Copy every record below exactly, leaving out any pictures.

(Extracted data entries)
┌──

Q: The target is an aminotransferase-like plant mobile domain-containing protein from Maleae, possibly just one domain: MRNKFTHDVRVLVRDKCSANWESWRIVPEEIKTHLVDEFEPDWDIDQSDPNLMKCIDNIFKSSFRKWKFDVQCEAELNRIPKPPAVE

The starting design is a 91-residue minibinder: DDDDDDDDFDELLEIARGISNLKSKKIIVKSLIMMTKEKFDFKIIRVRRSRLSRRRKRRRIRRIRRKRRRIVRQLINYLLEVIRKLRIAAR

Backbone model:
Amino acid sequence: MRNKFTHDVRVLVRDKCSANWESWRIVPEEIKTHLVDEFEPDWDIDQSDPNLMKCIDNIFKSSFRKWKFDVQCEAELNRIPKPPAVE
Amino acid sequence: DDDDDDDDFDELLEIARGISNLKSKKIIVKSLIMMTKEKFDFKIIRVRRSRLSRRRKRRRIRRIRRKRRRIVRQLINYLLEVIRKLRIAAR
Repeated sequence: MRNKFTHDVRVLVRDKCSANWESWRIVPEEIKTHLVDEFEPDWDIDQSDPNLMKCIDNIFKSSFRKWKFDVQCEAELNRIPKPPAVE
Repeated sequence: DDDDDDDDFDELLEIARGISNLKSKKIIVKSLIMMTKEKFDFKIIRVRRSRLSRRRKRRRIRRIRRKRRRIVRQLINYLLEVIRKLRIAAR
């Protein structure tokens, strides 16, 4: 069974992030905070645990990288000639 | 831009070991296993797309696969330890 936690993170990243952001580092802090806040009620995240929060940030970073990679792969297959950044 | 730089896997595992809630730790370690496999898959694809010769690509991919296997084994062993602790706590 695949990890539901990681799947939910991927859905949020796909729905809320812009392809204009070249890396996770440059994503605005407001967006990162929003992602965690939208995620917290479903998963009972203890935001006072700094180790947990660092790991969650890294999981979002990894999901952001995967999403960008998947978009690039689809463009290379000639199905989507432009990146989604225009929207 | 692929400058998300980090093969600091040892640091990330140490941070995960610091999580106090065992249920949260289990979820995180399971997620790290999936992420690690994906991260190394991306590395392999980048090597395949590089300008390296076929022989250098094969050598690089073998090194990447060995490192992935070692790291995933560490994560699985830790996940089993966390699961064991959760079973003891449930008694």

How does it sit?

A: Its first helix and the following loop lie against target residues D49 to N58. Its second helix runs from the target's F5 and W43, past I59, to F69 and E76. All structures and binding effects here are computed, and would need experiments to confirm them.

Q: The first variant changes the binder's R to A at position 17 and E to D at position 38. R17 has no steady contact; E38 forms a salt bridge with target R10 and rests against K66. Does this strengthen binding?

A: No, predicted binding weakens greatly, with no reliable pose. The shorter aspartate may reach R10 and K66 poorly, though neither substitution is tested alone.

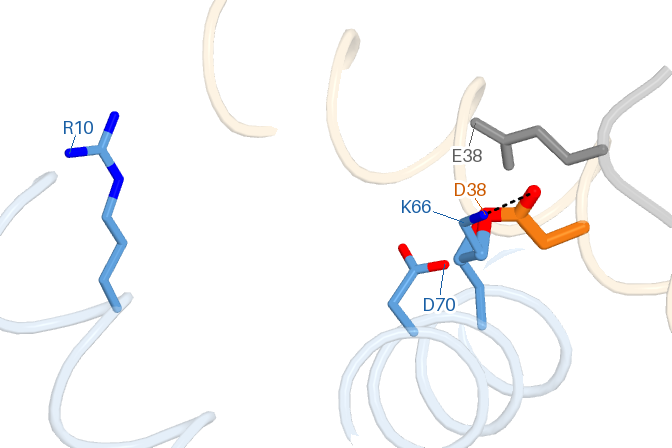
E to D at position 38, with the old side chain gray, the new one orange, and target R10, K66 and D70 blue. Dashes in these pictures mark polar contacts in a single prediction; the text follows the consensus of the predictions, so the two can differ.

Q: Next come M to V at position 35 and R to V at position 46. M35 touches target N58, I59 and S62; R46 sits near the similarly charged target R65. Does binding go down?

└──

§ Solution for this exercise
Q: The target is an aminotransferase-like plant mobile domain-containing protein from Maleae, possibly just one domain: MRNKFTHDVRVLVRDKCSANWESWRIVPEEIKTHLVDEFEPDWDIDQSDPNLMKCIDNIFKSSFRKWKFDVQCEAELNRIPKPPAVE

The starting design is a 91-residue minibinder: DDDDDDDDFDELLEIARGISNLKSKKIIVKSLIMMTKEKFDFKIIRVRRSRLSRRRKRRRIRRIRRKRRRIVRQLINYLLEVIRKLRIAAR

Backbone model:
Amino acid sequence: MRNKFTHDVRVLVRDKCSANWESWRIVPEEIKTHLVDEFEPDWDIDQSDPNLMKCIDNIFKSSFRKWKFDVQCEAELNRIPKPPAVE
Amino acid sequence: DDDDDDDDFDELLEIARGISNLKSKKIIVKSLIMMTKEKFDFKIIRVRRSRLSRRRKRRRIRRIRRKRRRIVRQLINYLLEVIRKLRIAAR
Repeated sequence: MRNKFTHDVRVLVRDKCSANWESWRIVPEEIKTHLVDEFEPDWDIDQSDPNLMKCIDNIFKSSFRKWKFDVQCEAELNRIPKPPAVE
Repeated sequence: DDDDDDDDFDELLEIARGISNLKSKKIIVKSLIMMTKEKFDFKIIRVRRSRLSRRRKRRRIRRIRRKRRRIVRQLINYLLEVIRKLRIAAR
């Protein structure tokens, strides 16, 4: 069974992030905070645990990288000639 | 831009070991296993797309696969330890 936690993170990243952001580092802090806040009620995240929060940030970073990679792969297959950044 | 730089896997595992809630730790370690496999898959694809010769690509991919296997084994062993602790706590 695949990890539901990681799947939910991927859905949020796909729905809320812009392809204009070249890396996770440059994503605005407001967006990162929003992602965690939208995620917290479903998963009972203890935001006072700094180790947990660092790991969650890294999981979002990894999901952001995967999403960008998947978009690039689809463009290379000639199905989507432009990146989604225009929207 | 692929400058998300980090093969600091040892640091990330140490941070995960610091999580106090065992249920949260289990979820995180399971997620790290999936992420690690994906991260190394991306590395392999980048090597395949590089300008390296076929022989250098094969050598690089073998090194990447060995490192992935070692790291995933560490994560699985830790996940089993966390699961064991959760079973003891449930008694």

How does it sit?

A: Its first helix and the following loop lie against target residues D49 to N58. Its second helix runs from the target's F5 and W43, past I59, to F69 and E76. All structures and binding effects here are computed, and would need experiments to confirm them.

Q: The first variant changes the binder's R to A at position 17 and E to D at position 38. R17 has no steady contact; E38 forms a salt bridge with target R10 and rests against K66. Does this strengthen binding?

A: No, predicted binding weakens greatly, with no reliable pose. The shorter aspartate may reach R10 and K66 poorly, though neither substitution is tested alone.

E to D at position 38, with the old side chain gray, the new one orange, and target R10, K66 and D70 blue. Dashes in these pictures mark polar contacts in a single prediction; the text follows the consensus of the predictions, so the two can differ.

Q: Next come M to V at position 35 and R to V at position 46. M35 touches target N58, I59 and S62; R46 sits near the similarly charged target R65. Does binding go down?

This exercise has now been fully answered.